Y o no había visto en más de 20 años de ejercicio profesional del periodismo que en dos partidos consecutivos de una final del béisbol nacional —en cualquiera de sus categorías— se produjeran incidentes tan lamentables... tan bochornosos, vergonzosos y censurables, como los ocurridos en los dos últimos partidos de la serie final entre Chiriquí y Panamá Metro, por el campeonato nacional juvenil 2012.

No hablaré de lo que sucedió durante esos partidos... los medios impresos, radiales y televisivos han repetido imágenes, fotos y comentarios hasta el cansancio sobre el particular.

Comenzaré por el final.
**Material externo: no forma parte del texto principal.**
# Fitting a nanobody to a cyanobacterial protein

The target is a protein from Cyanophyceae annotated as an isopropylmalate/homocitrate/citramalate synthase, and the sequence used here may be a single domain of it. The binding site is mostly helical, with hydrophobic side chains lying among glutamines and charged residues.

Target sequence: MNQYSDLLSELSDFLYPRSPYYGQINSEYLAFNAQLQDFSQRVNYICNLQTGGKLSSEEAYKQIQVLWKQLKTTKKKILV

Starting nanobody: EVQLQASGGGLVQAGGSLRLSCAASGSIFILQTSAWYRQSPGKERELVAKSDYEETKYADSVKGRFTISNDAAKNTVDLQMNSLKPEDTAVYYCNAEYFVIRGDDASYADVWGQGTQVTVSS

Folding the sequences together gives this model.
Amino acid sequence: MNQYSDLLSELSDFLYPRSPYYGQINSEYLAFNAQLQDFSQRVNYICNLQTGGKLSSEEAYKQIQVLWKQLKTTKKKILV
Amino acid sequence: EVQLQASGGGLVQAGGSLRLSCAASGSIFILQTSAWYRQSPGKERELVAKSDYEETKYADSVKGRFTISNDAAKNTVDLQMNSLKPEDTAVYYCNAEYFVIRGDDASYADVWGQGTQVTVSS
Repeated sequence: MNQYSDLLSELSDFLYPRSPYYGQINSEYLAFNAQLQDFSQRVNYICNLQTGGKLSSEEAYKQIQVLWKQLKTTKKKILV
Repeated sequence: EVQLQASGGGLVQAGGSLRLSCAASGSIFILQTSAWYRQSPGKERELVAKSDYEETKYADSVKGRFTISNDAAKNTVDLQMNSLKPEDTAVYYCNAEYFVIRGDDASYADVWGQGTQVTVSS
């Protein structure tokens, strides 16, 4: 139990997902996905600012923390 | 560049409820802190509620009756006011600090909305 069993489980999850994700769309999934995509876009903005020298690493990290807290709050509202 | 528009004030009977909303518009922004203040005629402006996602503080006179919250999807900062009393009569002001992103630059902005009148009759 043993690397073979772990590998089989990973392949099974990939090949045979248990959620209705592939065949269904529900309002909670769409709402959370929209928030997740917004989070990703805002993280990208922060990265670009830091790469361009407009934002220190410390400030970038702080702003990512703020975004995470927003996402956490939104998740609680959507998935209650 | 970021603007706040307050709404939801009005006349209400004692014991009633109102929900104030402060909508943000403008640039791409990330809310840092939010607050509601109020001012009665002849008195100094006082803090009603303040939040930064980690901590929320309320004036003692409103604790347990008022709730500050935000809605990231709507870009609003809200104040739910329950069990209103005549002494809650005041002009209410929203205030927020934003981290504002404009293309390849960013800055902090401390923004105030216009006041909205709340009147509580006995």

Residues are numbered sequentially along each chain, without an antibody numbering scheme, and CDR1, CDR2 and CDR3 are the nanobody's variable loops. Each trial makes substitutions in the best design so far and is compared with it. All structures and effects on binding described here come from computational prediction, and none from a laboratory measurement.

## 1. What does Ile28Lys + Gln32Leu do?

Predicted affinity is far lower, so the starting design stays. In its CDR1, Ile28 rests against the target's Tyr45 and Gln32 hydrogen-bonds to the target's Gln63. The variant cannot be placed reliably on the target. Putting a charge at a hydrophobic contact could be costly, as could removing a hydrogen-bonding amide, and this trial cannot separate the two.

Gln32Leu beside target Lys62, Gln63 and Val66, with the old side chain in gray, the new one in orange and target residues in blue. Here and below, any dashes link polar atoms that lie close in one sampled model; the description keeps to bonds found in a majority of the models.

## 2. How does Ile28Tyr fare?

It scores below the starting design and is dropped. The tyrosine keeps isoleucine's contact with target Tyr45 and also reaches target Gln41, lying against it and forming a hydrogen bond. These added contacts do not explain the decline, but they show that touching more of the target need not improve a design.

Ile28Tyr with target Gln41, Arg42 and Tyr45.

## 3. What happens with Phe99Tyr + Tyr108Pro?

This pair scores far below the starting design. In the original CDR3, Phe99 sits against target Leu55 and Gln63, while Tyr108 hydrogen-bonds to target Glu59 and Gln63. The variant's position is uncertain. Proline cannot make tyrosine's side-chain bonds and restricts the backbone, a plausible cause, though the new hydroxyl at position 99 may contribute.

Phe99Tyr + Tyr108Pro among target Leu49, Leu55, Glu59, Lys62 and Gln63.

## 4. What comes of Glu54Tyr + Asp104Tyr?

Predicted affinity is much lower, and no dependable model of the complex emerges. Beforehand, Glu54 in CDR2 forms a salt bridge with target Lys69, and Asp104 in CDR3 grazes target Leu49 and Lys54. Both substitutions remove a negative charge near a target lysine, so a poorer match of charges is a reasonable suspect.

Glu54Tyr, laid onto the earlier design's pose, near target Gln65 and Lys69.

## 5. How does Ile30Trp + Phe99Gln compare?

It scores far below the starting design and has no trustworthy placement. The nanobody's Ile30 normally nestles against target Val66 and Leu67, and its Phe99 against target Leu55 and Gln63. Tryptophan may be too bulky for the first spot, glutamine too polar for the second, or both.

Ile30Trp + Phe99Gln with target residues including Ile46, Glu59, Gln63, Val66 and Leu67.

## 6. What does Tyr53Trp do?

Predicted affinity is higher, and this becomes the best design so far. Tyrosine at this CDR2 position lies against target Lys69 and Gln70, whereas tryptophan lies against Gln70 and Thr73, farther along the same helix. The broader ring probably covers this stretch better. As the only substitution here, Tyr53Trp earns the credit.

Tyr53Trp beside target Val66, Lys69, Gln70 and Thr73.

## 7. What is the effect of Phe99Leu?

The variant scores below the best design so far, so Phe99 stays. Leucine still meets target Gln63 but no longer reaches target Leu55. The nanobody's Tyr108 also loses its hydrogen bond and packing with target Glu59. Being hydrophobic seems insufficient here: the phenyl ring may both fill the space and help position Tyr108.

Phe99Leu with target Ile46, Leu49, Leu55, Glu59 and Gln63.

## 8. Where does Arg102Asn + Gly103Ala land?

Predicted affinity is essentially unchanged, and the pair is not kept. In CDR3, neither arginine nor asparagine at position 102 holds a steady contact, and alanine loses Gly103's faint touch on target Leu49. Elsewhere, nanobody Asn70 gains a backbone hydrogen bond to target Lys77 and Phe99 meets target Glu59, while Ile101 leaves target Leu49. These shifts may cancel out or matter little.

Un comunicado, sin firma responsable de algún directivo de la Fedebeis, llegó ayer a mi correo electrónico, con una absurda explicación de los hechos ocurridos el 14 de febrero en el estadio Kenny Serracín de David, y sin referencia alguna a lo sucedido el jueves último en el Rod Carew.
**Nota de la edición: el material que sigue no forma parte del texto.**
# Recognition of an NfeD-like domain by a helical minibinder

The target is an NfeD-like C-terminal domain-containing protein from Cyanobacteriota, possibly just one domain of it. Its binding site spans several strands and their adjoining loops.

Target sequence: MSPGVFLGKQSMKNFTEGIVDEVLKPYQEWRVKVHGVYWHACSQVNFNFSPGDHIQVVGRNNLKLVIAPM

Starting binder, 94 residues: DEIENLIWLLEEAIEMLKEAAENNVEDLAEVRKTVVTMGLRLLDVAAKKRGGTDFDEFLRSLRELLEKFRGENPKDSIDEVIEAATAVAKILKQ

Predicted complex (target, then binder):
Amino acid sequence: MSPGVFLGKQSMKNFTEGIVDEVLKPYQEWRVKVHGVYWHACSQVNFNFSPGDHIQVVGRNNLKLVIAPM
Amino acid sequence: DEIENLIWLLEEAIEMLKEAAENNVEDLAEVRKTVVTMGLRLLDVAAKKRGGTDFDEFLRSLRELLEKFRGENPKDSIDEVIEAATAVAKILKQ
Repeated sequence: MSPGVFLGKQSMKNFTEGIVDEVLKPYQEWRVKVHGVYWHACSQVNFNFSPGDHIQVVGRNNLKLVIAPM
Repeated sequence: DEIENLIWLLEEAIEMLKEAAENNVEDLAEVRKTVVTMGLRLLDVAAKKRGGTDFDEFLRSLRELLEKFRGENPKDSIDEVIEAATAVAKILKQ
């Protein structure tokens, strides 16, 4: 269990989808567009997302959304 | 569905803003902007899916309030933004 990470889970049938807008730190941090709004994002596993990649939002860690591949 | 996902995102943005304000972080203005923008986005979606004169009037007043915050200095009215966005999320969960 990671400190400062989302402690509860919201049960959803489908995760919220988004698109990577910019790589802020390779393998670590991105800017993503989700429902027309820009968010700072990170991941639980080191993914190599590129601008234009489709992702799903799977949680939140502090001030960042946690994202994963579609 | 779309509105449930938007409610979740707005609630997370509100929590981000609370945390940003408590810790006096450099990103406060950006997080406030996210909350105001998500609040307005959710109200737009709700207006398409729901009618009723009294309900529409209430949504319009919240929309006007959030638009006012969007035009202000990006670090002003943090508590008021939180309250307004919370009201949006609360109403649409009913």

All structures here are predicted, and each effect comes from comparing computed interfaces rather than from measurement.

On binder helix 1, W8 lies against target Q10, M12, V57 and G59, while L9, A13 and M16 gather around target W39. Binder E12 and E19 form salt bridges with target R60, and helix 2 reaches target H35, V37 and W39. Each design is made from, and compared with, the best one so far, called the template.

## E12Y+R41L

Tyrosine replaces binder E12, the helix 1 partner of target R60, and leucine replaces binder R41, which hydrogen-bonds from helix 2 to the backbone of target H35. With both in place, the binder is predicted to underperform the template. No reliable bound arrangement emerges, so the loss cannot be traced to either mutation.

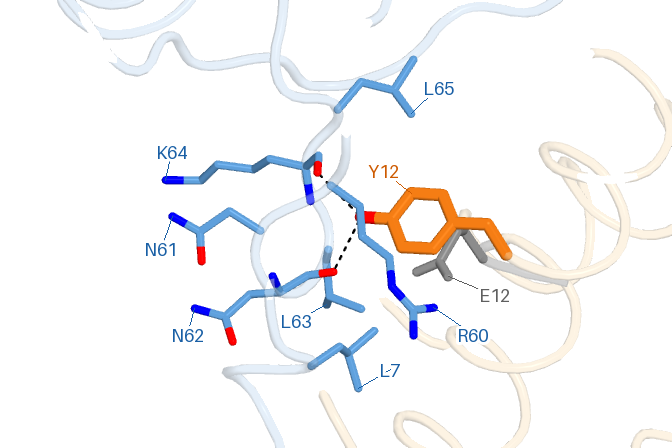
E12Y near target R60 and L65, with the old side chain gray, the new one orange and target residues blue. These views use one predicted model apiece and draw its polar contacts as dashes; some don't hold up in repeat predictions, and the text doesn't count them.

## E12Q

Lejos de asumir responsabilidades como máxima autoridad del béisbol, la Fedebeis se lava las manos y responsabiliza a las ligas provinciales por autorizar la venta de cervezas para sufragar sus gastos; y por ello, también deben hacerse responsables de las consecuencias que se deriven del consumo excesivo de bebidas alcohólicas durante los partidos.

Entonces, ¿para qué existe la Fedebeis? ¿Para contar el dinero de la taquilla? ¿Las garantías de seguridad en los estadios durante los campeonatos nacionales son responsabilidad de la Federación, o de las ligas provinciales?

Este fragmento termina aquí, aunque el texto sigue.